Le même message avait déjà été envoyé par écrit, il y a deux ans, par les voies diplomatiques. Mais il s'agit cette fois d'une communication officielle, publique, livrée sur un ton traduisant une irritation qu'il n'avait pas été possible de mesurer jusqu'à maintenant.
Tant mieux, c'est bon signe !
Hommage à tous les fidèles des vigiles du vendredi devant l'hôtel de ville de Sherbrooke. Le moment solennel de 50 coups de tam tam rappelant la première séance de flagellation infligée à M. Badawi n'est pas anodin. Il porte.

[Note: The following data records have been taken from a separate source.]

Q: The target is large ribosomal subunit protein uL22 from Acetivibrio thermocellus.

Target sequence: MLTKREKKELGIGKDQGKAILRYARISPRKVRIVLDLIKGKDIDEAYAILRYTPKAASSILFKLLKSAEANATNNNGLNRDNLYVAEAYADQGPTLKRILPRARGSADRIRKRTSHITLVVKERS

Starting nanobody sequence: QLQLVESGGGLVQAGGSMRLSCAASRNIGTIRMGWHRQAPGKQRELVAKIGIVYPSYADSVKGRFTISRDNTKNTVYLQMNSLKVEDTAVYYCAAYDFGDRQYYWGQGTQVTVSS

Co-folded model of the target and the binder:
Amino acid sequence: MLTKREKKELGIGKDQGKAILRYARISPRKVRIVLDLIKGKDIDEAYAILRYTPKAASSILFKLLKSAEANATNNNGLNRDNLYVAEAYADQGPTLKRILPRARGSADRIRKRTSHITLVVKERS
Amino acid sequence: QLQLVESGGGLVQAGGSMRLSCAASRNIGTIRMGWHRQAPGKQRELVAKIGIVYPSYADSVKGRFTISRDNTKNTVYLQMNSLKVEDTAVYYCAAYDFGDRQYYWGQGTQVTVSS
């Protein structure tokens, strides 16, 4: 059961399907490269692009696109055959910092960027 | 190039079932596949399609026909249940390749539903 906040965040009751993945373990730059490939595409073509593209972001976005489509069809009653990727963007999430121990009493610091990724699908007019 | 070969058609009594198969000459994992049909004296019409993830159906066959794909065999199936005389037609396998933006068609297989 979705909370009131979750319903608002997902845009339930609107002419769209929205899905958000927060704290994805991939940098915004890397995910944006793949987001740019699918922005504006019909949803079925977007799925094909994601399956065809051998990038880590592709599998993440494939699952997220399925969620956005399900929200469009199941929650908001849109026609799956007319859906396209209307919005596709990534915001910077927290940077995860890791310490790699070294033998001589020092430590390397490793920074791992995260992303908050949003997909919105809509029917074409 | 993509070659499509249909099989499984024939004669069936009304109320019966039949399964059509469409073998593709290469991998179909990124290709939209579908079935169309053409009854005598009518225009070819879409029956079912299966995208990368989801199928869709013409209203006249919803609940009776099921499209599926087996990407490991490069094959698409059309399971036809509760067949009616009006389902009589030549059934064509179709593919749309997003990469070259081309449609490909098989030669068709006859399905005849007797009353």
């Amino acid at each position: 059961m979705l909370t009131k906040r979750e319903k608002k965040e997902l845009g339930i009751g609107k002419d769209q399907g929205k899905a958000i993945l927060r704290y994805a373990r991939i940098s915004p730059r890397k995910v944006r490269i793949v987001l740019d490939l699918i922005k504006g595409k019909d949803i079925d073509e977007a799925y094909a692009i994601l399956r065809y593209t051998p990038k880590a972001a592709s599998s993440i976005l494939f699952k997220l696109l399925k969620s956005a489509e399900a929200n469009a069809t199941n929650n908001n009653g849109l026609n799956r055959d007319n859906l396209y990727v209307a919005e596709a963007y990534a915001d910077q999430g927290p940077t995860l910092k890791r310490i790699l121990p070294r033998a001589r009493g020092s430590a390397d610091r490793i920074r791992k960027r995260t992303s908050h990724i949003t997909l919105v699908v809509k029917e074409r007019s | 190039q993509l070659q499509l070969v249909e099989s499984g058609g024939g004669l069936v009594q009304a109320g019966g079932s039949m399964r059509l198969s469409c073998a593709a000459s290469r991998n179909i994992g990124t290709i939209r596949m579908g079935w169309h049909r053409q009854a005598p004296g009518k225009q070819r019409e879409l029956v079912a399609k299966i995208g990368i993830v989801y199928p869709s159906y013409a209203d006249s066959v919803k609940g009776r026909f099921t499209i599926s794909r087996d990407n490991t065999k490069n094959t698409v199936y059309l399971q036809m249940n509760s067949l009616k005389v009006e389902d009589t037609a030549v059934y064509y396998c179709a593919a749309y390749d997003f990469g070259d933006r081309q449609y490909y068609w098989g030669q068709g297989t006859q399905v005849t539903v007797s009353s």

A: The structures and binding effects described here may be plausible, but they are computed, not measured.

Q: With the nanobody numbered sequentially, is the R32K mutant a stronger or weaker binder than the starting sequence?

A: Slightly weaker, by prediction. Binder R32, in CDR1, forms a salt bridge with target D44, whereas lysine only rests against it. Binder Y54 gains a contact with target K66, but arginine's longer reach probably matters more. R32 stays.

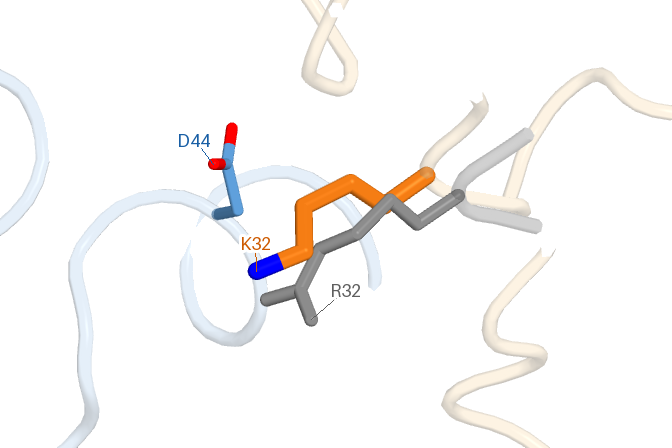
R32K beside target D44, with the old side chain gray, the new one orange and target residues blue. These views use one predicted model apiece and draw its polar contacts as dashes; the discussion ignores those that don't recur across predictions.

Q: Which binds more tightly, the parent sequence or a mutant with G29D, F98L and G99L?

Cette réaction saoudienne est aussi une preuve que les engagements pris par le premier ministre Justin Trudeau envers Ensaf Haidar et ses enfants, lors de son passage dans la région au mois de janvier, sont tenus. Même si les représentations du gouvernement canadien sont discrètes, trop à nos yeux, elles semblent avoir une certaine efficacité.
Si un frondeur comme Donald Trump était à la tête du pays, ses déclarations incendiaires ou ses gazouillis teintés de mépris produiraient-il de meilleurs résultats ? Je n'en suis pas convaincu.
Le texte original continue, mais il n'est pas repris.